Methods: The present study was conducted in a retrospective cross-sectional in patients with repeated impantation failure. All these cases had 3-day-old frozen embryos. After preparing the endometrium with the hormones, in one group, embryos were transferd blastocyst, and in another group, three-day-old embryos and then embryo-blastocyst (double transfer), and in the third group, three-day-old and 5-day-old embryos were also performed together. Chemical and clinical pregnancy were compared .

Results:, age, body mass index, infertility period, and endometrial size were not significantly different from each other. chemical pregnancy was in the blastocyst group (38.6%), the double group (29.8%) and the mix group (19.4%).

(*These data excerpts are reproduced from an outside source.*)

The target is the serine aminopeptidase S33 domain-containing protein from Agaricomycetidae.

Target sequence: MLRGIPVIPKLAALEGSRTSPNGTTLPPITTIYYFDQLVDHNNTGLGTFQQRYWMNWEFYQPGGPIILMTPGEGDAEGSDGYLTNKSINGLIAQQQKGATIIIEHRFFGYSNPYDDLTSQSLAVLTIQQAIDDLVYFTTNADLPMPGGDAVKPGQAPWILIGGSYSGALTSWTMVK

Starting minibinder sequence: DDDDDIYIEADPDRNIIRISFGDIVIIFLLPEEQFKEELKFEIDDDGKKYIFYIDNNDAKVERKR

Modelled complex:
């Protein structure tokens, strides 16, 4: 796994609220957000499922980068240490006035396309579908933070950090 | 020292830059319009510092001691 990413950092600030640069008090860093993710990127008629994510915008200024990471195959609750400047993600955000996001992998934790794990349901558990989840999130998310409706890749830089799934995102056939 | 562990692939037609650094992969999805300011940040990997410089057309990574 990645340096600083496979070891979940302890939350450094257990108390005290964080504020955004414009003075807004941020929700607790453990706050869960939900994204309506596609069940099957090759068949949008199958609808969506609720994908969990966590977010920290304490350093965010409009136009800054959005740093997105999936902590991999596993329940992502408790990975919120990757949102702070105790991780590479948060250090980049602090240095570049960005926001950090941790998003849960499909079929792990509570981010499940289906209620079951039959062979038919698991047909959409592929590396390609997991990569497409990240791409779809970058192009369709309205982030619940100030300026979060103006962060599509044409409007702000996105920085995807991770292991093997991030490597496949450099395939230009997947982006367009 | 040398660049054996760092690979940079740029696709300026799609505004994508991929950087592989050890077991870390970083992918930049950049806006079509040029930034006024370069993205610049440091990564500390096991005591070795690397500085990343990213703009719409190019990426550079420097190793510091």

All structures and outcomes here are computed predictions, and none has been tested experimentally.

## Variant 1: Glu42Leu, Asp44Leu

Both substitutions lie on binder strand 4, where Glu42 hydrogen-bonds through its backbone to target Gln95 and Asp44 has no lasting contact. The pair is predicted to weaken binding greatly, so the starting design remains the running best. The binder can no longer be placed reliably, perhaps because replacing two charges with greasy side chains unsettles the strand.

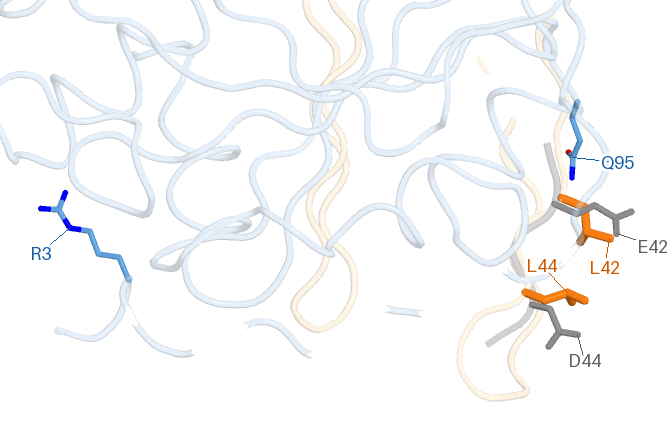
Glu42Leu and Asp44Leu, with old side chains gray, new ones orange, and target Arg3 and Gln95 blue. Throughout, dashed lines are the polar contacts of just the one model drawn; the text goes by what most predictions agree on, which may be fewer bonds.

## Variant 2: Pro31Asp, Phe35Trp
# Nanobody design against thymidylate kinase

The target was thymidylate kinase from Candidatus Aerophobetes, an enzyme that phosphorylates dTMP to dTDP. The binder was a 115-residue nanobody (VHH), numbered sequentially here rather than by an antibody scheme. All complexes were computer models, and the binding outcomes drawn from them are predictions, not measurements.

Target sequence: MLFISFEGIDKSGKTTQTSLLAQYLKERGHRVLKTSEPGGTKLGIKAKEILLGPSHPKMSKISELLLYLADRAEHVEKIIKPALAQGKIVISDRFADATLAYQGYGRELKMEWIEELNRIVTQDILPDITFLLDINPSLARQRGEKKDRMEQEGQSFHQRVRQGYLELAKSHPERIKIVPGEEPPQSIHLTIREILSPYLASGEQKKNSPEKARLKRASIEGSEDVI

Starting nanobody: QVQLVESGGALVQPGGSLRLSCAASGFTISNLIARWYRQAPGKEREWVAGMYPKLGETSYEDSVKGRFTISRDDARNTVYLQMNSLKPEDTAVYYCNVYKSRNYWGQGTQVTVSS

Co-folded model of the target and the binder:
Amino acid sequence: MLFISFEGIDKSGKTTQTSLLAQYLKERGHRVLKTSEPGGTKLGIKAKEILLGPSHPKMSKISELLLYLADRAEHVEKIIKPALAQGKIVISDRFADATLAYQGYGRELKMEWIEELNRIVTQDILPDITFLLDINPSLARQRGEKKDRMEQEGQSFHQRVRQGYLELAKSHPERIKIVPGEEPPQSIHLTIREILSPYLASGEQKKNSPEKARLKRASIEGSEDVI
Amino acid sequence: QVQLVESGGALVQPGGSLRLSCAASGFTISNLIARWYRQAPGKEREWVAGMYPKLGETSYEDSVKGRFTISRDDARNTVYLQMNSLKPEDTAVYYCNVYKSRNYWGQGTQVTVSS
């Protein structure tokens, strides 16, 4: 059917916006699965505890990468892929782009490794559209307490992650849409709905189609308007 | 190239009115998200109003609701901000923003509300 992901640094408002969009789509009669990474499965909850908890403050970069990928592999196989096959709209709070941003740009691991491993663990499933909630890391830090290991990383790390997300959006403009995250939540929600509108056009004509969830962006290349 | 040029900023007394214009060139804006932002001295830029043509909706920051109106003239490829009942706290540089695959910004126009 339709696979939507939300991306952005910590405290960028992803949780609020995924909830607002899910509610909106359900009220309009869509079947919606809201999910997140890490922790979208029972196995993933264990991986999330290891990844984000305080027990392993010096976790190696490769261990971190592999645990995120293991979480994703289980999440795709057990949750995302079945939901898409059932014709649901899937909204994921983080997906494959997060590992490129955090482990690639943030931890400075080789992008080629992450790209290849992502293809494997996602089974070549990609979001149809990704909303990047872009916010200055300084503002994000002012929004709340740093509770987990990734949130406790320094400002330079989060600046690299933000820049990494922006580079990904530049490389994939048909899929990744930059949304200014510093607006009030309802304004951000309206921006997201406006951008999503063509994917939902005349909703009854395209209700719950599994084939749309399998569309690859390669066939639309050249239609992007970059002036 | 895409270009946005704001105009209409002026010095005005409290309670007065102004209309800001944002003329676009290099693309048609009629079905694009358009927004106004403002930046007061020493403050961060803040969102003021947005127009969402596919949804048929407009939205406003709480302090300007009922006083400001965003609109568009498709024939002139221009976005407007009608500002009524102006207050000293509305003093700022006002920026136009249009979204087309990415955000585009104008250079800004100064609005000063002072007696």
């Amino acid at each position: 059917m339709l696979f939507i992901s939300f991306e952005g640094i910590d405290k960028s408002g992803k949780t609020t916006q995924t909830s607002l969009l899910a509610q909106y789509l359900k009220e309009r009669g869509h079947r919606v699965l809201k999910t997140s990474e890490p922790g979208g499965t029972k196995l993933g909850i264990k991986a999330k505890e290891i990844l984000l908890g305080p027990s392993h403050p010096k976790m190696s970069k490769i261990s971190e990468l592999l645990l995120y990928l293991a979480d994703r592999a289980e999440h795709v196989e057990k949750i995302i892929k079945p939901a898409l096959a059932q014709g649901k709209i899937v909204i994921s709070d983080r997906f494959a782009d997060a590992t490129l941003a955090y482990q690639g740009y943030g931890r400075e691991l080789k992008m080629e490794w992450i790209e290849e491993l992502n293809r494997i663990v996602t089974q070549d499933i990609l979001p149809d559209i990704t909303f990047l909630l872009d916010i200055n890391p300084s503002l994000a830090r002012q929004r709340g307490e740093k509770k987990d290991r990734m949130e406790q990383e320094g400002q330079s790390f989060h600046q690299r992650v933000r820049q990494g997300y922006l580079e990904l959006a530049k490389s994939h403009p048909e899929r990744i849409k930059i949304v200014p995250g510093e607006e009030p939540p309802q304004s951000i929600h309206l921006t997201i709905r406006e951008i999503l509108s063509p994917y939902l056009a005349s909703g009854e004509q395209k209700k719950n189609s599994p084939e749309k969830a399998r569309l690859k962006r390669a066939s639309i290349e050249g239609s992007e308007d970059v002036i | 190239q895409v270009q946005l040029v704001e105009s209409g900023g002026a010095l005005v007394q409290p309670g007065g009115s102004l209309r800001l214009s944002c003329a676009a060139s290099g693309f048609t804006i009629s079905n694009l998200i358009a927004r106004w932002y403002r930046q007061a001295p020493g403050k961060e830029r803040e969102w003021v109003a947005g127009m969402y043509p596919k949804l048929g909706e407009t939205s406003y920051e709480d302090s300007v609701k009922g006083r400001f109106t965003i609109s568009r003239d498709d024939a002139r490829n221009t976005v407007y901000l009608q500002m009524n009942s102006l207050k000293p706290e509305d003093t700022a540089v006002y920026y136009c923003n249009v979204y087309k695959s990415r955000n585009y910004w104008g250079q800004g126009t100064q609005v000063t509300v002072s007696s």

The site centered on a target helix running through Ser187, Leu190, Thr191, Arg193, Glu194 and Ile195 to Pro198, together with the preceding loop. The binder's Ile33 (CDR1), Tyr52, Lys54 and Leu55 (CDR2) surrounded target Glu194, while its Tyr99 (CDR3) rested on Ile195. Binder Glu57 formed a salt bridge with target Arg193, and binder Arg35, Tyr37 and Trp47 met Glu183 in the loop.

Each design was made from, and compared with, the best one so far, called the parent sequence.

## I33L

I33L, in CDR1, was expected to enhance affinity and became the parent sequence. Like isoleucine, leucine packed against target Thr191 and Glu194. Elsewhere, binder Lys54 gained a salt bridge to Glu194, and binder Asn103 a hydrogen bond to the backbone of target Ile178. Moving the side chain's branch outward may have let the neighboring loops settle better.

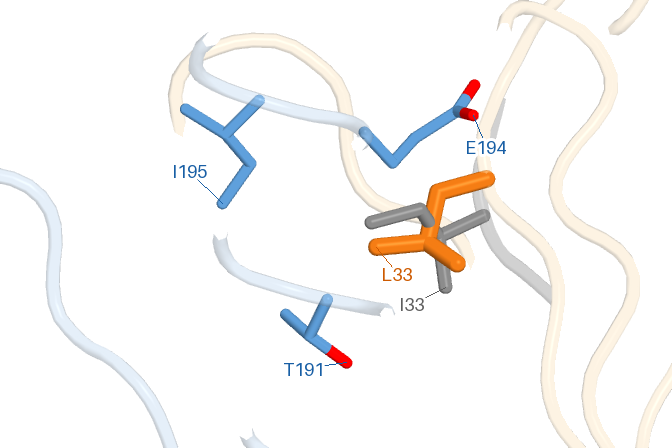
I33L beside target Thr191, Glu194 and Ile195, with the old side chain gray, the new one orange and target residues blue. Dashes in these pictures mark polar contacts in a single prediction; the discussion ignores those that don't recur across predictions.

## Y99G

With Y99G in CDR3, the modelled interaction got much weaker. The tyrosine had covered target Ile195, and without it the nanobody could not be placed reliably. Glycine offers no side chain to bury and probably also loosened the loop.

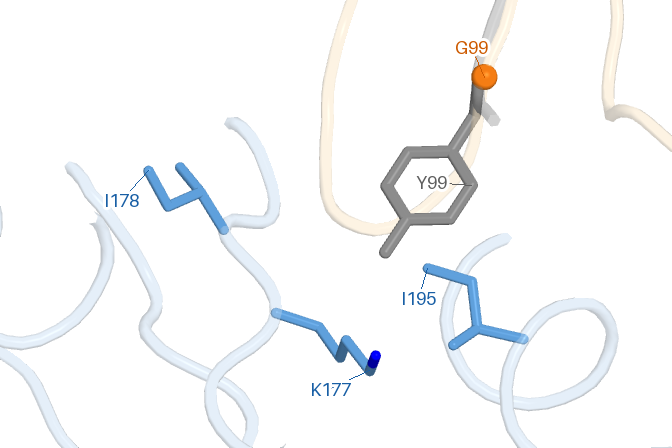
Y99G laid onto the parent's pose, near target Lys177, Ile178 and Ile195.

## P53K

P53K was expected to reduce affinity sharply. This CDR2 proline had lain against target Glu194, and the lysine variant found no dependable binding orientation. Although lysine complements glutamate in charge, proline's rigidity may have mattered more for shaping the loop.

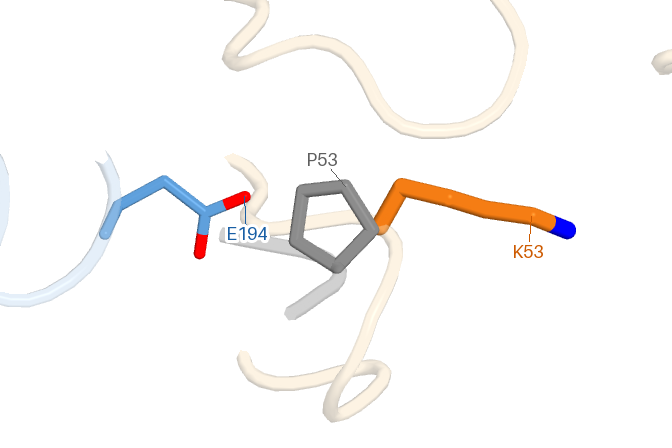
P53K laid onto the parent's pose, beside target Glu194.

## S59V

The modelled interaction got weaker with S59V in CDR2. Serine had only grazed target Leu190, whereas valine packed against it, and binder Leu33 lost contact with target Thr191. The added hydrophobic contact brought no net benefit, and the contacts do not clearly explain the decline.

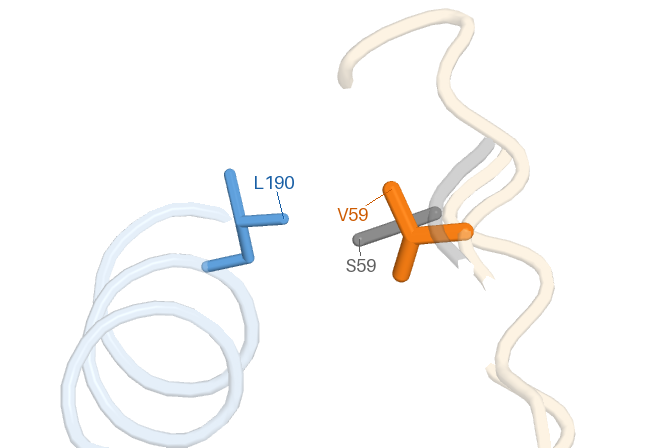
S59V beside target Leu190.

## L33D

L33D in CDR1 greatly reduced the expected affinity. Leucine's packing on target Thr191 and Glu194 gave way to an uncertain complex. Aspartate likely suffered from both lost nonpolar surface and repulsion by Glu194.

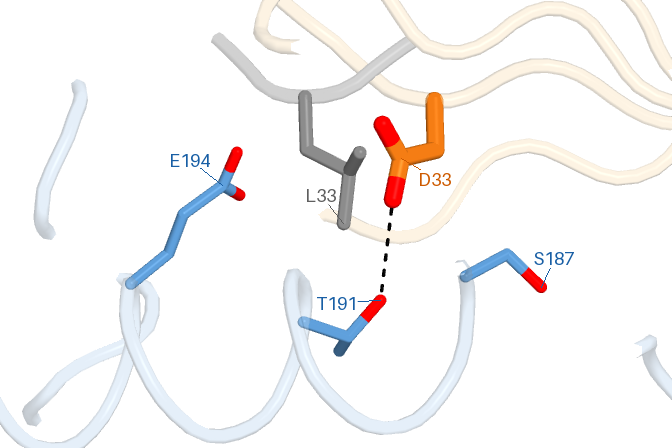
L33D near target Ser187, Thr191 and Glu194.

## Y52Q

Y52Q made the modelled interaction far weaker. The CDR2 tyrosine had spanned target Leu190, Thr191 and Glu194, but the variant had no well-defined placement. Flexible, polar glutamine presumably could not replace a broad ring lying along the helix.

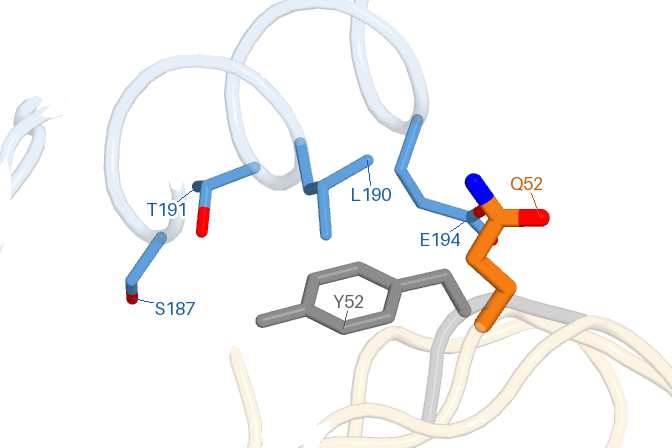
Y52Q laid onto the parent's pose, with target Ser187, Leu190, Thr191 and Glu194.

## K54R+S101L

Clinical pregnancy was in the blastocyst group (26.3%), followed by the double group (17.5%) and the mixed group (11.1%), despite the higher pregnancy in the blastocyst transfer, no significant statistical difference was.. There were two cases of miscarriage in the blastocyst transfer and one case of heterotopic pregnancy in the double group.

Conclusion. No statistically significant difference in chemical and clinical pregnancy ingroups, but the percentage of chemical and clinical pregnancy was higher in the blastocyst transfer group than the other two groups.